Figure 5 - Dépeautage dans le vent, près de l'Aiguille de l'Epaisseur 

Leçon : évoluer en montagne, c’est également savoir renoncer. C’est accepter que la réalité du terrain s’impose, en dépit de l’objectif préalablement fixé et des précautions prises grâce à la CSV. Durant tout le séjour, nous évoluons au sein de cette dialectique de la théorie et de la pratique, multipliant les allers-retours entre l’anticipation (théorique) et l’adaptation (pratique). 

Dimanche 3 mars 2025 

Nous nous levons le dimanche, notre dernière journée de stage, prêts à restituer l’ensemble des enseignements de nos deux premières journées. L’objectif du jour est le col de Petit Jean (3065 m.), à l’Est des Aiguilles d’Arves. Le ciel est d’un bleu perçant, le soleil est radieux et il n’y a pas un souffle de vent.  

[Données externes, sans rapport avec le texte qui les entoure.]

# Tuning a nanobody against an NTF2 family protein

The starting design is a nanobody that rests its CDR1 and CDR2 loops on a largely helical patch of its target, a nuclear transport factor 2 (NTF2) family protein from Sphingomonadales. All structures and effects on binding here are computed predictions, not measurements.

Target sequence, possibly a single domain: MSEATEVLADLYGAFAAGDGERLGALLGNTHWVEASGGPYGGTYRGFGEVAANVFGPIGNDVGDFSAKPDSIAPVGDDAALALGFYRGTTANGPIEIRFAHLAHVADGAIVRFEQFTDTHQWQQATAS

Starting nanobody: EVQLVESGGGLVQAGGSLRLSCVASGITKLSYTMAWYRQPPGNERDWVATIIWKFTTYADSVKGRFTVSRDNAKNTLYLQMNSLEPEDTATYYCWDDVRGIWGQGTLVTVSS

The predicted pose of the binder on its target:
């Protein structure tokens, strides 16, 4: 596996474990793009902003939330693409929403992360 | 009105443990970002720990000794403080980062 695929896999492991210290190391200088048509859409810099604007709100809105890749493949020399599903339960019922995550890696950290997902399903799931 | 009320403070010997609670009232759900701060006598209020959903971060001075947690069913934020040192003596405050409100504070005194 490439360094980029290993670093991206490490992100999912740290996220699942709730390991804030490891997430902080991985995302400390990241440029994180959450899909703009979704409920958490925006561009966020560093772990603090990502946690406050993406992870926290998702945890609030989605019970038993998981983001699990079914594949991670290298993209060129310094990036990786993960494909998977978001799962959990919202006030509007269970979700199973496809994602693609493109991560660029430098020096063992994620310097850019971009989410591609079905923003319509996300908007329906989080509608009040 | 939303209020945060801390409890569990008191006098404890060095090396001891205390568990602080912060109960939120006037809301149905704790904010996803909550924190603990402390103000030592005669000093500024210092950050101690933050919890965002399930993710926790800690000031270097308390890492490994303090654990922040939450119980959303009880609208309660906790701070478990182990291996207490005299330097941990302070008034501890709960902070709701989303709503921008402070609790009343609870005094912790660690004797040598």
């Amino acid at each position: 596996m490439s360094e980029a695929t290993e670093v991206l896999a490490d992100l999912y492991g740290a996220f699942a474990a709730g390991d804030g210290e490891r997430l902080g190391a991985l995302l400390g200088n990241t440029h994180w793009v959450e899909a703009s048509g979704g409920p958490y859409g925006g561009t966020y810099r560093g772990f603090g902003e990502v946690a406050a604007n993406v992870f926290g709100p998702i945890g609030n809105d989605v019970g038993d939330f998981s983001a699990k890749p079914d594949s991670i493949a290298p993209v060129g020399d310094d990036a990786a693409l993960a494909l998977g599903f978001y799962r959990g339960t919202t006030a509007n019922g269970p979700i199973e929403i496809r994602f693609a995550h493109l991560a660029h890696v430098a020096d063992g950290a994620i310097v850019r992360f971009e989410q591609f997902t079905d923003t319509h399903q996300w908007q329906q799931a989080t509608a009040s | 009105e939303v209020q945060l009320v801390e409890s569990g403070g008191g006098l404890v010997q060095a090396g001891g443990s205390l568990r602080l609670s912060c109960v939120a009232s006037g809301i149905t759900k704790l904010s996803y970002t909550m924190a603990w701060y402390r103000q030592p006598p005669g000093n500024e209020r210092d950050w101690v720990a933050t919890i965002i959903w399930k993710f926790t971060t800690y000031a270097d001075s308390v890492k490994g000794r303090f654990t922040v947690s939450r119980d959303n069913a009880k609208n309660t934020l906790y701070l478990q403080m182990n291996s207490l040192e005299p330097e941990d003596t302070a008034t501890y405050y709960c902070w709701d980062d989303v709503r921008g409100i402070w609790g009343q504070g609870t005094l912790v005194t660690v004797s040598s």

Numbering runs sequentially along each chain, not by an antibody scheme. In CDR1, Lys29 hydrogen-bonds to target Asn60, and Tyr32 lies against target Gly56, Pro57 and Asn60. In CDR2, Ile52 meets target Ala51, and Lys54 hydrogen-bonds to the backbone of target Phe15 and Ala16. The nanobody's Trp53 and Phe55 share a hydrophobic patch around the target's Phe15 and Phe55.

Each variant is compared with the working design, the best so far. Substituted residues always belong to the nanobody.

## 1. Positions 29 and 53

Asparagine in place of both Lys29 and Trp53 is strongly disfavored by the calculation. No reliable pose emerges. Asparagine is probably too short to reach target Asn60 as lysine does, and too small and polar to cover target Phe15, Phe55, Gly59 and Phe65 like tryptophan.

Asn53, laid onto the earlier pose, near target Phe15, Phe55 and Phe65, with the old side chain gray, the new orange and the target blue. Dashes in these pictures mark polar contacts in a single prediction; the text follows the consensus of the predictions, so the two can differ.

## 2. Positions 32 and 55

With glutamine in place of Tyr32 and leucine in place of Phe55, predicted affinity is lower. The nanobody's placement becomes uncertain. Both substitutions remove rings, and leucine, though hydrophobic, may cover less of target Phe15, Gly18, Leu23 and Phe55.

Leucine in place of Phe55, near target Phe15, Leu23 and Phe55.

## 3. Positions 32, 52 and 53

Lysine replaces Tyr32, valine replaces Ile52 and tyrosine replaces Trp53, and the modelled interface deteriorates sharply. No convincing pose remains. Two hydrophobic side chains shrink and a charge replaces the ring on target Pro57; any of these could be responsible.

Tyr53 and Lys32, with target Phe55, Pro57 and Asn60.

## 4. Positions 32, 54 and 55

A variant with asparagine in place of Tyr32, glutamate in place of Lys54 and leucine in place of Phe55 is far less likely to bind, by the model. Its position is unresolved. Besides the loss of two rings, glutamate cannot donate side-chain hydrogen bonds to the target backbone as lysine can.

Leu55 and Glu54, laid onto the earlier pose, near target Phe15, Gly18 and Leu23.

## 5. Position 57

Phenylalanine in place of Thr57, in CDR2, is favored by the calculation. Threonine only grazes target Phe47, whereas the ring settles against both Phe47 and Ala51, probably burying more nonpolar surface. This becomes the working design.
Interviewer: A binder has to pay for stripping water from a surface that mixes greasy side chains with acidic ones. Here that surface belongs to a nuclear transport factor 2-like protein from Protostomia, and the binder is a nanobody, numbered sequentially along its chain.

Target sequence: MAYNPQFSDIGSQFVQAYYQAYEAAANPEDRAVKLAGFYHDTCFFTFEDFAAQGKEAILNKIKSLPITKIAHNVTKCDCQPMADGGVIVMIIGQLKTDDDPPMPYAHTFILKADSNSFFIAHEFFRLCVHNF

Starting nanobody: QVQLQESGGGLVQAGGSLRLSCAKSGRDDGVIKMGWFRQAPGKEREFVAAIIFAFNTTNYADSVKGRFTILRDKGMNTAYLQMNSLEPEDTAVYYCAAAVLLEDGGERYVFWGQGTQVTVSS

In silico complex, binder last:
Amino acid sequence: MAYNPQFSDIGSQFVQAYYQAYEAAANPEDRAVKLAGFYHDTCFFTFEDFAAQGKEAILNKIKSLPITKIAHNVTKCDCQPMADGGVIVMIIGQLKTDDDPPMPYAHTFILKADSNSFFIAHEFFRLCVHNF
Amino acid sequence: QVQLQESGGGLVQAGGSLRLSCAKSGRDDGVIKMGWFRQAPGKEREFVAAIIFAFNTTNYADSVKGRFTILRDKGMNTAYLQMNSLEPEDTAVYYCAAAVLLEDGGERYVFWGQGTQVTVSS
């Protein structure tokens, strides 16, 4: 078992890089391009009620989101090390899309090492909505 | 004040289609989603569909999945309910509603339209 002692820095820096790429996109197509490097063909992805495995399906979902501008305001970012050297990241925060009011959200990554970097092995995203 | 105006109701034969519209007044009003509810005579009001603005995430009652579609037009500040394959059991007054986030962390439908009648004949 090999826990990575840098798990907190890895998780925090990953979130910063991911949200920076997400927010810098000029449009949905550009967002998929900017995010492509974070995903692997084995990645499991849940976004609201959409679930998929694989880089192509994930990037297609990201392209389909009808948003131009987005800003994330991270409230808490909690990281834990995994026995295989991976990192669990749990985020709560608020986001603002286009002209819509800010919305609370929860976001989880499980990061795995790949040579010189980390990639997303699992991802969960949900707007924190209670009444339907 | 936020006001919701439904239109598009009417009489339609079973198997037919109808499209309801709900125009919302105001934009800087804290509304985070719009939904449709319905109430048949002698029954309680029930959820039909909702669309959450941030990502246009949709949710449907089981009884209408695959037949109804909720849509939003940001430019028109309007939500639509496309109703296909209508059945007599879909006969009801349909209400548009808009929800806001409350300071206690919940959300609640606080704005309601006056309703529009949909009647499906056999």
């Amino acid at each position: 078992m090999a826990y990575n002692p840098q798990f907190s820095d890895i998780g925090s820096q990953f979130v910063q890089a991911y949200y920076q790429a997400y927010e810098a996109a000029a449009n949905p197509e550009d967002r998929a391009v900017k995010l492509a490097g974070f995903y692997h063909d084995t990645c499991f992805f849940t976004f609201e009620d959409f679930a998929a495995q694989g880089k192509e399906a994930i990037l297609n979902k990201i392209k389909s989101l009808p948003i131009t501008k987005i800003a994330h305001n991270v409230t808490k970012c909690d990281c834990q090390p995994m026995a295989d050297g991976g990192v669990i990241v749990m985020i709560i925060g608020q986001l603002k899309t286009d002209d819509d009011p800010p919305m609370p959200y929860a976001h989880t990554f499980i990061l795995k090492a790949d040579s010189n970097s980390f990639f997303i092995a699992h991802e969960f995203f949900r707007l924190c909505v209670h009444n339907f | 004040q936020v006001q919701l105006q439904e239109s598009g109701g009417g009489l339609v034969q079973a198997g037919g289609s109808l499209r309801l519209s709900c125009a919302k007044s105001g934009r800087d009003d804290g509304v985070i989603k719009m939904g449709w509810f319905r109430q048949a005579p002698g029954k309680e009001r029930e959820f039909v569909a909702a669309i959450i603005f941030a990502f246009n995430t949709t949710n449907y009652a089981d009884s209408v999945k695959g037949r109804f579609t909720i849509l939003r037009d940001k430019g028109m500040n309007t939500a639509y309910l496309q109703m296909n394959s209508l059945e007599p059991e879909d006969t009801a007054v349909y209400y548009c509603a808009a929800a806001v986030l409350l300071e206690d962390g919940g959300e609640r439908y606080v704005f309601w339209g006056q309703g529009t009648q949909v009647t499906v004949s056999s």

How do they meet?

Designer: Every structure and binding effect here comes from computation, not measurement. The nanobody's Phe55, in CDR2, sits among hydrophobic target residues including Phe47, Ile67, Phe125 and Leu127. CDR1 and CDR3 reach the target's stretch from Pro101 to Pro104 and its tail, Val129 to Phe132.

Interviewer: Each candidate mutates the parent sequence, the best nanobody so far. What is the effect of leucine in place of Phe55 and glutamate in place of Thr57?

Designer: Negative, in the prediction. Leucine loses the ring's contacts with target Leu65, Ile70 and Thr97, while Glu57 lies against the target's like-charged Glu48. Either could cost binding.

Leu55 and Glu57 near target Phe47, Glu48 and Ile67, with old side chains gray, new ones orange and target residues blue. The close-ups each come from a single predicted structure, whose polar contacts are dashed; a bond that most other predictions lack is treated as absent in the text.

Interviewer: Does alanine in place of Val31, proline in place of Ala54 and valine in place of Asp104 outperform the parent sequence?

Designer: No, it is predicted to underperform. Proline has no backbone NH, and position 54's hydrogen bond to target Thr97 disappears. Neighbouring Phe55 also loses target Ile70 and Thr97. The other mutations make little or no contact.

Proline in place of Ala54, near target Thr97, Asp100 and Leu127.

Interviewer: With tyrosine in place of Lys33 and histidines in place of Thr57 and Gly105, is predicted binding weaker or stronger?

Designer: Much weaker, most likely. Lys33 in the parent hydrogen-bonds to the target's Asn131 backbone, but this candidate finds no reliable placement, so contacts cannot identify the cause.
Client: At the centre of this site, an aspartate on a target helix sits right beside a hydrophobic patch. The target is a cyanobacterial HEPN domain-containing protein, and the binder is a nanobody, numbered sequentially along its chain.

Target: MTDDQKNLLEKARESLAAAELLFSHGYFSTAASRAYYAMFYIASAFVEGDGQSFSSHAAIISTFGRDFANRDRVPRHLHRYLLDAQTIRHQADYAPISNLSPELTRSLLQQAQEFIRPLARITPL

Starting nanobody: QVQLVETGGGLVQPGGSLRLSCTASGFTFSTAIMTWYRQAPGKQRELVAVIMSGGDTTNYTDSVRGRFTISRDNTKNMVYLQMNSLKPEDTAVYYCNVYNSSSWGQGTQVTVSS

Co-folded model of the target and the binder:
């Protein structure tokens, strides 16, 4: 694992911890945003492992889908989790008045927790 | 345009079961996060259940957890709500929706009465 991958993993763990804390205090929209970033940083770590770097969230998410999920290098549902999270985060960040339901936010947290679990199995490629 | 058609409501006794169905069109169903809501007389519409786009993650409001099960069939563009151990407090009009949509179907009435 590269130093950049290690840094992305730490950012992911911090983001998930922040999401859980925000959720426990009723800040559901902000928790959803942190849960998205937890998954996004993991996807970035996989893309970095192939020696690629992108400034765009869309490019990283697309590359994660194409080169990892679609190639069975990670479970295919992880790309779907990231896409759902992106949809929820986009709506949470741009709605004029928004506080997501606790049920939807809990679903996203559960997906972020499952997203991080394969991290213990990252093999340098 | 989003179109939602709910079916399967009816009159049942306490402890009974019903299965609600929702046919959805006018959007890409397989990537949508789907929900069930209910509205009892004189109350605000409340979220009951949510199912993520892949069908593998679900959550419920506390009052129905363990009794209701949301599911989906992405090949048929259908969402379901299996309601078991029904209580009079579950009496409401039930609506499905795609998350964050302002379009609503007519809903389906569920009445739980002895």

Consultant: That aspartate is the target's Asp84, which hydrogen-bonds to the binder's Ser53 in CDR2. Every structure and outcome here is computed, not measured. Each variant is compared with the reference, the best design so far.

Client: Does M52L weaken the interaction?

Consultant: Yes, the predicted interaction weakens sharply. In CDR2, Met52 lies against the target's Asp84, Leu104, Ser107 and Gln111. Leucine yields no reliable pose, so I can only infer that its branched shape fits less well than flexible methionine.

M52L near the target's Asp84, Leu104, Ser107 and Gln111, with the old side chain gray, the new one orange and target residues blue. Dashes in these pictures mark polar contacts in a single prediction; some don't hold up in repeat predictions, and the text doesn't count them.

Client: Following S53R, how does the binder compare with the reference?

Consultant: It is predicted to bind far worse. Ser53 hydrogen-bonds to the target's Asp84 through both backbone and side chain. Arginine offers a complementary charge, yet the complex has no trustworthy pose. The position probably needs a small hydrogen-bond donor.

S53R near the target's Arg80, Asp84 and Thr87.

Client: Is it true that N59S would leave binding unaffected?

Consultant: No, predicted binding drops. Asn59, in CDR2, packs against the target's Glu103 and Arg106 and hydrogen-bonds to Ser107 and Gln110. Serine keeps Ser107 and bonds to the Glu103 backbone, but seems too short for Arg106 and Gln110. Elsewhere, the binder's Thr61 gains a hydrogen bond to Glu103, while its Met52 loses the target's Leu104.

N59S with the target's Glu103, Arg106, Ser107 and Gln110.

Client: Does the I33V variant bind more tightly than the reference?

Figure 6 - Extrait de la CSV réalisée pour l'ascension du Col de Petit Jean 

Notre encadrante et notre co-encadrante nous laissent faire la trace. A chacun son style. Aux diesel, les belles et régulières conversions. Aux adeptes de l’azimut « brutal », des traces droites vers le sommet. Quel que soit sa préférence, tracer le premier, c’est s’adapter au groupe et non l’inverse.  

Dans la montée et le silence du cirque des Aiguilles, nous apercevons parfois des skieurs descendre des couloirs qui apparaissent imprenables. Un skieur solitaire avale ainsi la combe presque verticale de la Pointe Salvador. D’autres skieurs descendent depuis le col des Aiguilles.